The strike came to an end soon after.  To the delight of Melchitsedek Pinchas, Gideon, M.P., intervened at the eleventh hour, unceremoniously elbowing Simon Wolf out of his central position.  A compromise was arranged and jubilance and tranquillity reigned for some months, till the corruptions of competitive human nature brought back the old state of things—­for employers have quite a diplomatic reverence for treaties and the brotherly love of employees breaks down under the strain of supporting families.  Rather to his own surprise Moses Ansell found himself in work at least three days a week, the other three being spent in hanging round the workshop waiting for it.  It is an uncertain trade, is the manufacture of slops, which was all Moses was fitted for, but if you are not at hand you may miss the “work” when it does come.
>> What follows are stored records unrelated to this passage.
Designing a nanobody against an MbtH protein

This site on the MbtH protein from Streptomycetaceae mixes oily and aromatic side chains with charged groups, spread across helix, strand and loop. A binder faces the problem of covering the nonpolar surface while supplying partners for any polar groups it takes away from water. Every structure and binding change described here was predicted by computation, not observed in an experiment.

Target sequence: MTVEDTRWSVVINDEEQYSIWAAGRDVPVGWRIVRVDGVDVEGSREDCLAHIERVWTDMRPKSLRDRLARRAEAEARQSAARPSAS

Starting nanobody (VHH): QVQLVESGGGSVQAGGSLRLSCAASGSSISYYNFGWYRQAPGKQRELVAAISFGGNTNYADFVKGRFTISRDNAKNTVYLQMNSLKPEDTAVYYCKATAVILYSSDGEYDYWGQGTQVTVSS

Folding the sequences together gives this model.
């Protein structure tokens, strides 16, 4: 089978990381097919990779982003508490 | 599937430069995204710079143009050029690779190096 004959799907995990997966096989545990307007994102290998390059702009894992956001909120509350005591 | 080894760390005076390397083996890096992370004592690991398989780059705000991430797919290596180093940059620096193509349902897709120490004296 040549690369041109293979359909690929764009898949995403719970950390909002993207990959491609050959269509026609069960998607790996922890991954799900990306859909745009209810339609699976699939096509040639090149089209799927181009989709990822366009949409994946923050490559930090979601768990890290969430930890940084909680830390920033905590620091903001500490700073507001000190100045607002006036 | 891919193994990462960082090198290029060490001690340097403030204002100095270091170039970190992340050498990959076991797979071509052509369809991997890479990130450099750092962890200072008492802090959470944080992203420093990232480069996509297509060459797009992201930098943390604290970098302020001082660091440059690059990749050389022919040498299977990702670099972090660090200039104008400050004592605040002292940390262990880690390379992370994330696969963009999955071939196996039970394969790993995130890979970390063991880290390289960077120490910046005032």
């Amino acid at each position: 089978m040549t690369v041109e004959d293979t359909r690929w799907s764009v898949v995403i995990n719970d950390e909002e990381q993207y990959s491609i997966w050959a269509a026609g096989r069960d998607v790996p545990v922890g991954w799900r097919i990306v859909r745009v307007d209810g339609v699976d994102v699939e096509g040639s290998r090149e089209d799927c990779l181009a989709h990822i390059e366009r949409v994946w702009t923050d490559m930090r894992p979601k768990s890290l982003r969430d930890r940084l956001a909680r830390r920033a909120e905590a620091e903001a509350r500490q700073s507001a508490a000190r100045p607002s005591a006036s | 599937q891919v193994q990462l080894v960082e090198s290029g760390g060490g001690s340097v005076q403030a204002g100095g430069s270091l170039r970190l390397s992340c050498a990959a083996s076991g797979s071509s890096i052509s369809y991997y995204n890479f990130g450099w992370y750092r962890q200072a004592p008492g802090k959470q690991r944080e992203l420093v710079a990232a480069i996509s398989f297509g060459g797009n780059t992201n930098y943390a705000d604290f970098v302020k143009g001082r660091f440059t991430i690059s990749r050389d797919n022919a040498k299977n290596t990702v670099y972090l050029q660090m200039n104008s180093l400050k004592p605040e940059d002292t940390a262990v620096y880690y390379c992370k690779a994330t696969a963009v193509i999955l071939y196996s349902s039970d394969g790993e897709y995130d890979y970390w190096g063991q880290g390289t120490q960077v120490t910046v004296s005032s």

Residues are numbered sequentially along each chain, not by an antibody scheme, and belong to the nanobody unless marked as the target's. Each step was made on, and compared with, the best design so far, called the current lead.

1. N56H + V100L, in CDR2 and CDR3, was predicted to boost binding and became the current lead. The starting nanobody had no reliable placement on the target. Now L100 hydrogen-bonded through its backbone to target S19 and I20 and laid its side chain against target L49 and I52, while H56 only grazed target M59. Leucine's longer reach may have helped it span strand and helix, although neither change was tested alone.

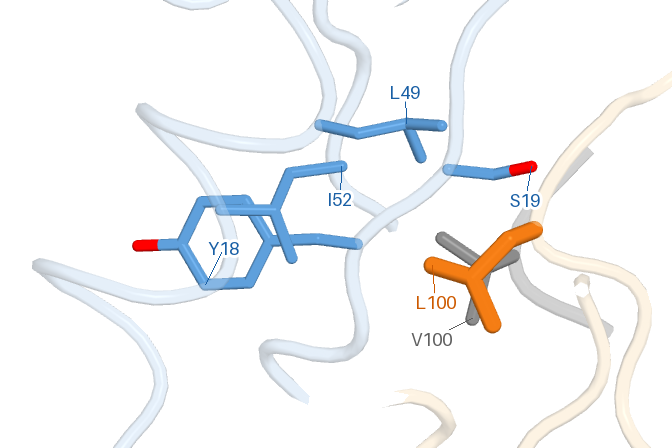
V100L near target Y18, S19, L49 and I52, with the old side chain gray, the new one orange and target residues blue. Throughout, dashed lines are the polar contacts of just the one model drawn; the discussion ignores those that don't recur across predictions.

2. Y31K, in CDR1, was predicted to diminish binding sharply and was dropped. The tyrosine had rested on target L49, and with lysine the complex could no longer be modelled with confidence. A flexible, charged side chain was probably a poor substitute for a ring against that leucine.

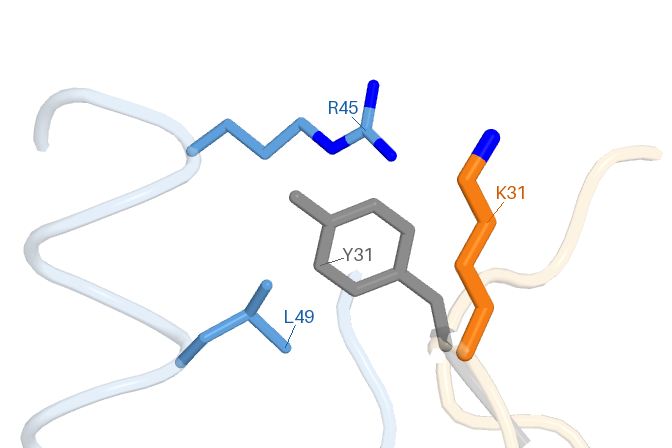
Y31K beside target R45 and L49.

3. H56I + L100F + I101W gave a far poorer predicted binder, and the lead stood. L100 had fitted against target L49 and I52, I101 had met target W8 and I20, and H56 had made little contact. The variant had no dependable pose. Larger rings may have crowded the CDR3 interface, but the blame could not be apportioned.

It never rains but it pours, and so more luck came to the garret of No. 1 Royal Street.  Esther won five pounds at school.  It was the Henry Goldsmith prize, a new annual prize for general knowledge, instituted by a lady named Mrs. Henry Goldsmith who had just joined the committee, and the semi-divine person herself—­a surpassingly beautiful radiant being, like a princess in a fairy tale—­personally congratulated her upon her success.  The money was not available for a year, but the neighbors hastened to congratulate the family on its rise to wealth.  Even Levi Jacob’s visits became more frequent, though this could scarcely be ascribed to mercenary motives.

The Belcovitches recognized their improved status so far as to send to borrow some salt:  for the colony of No. 1 Royal Street carried on an extensive system of mutual accommodation, coals, potatoes, chunks of bread, saucepans, needles, wood-choppers, all passing daily to and fro.  Even garments and jewelry were lent on great occasions, and when that dear old soul Mrs. Simons went to a wedding she was decked out in contributions from a dozen wardrobes.  The Ansells themselves were too proud to borrow though they were not above lending.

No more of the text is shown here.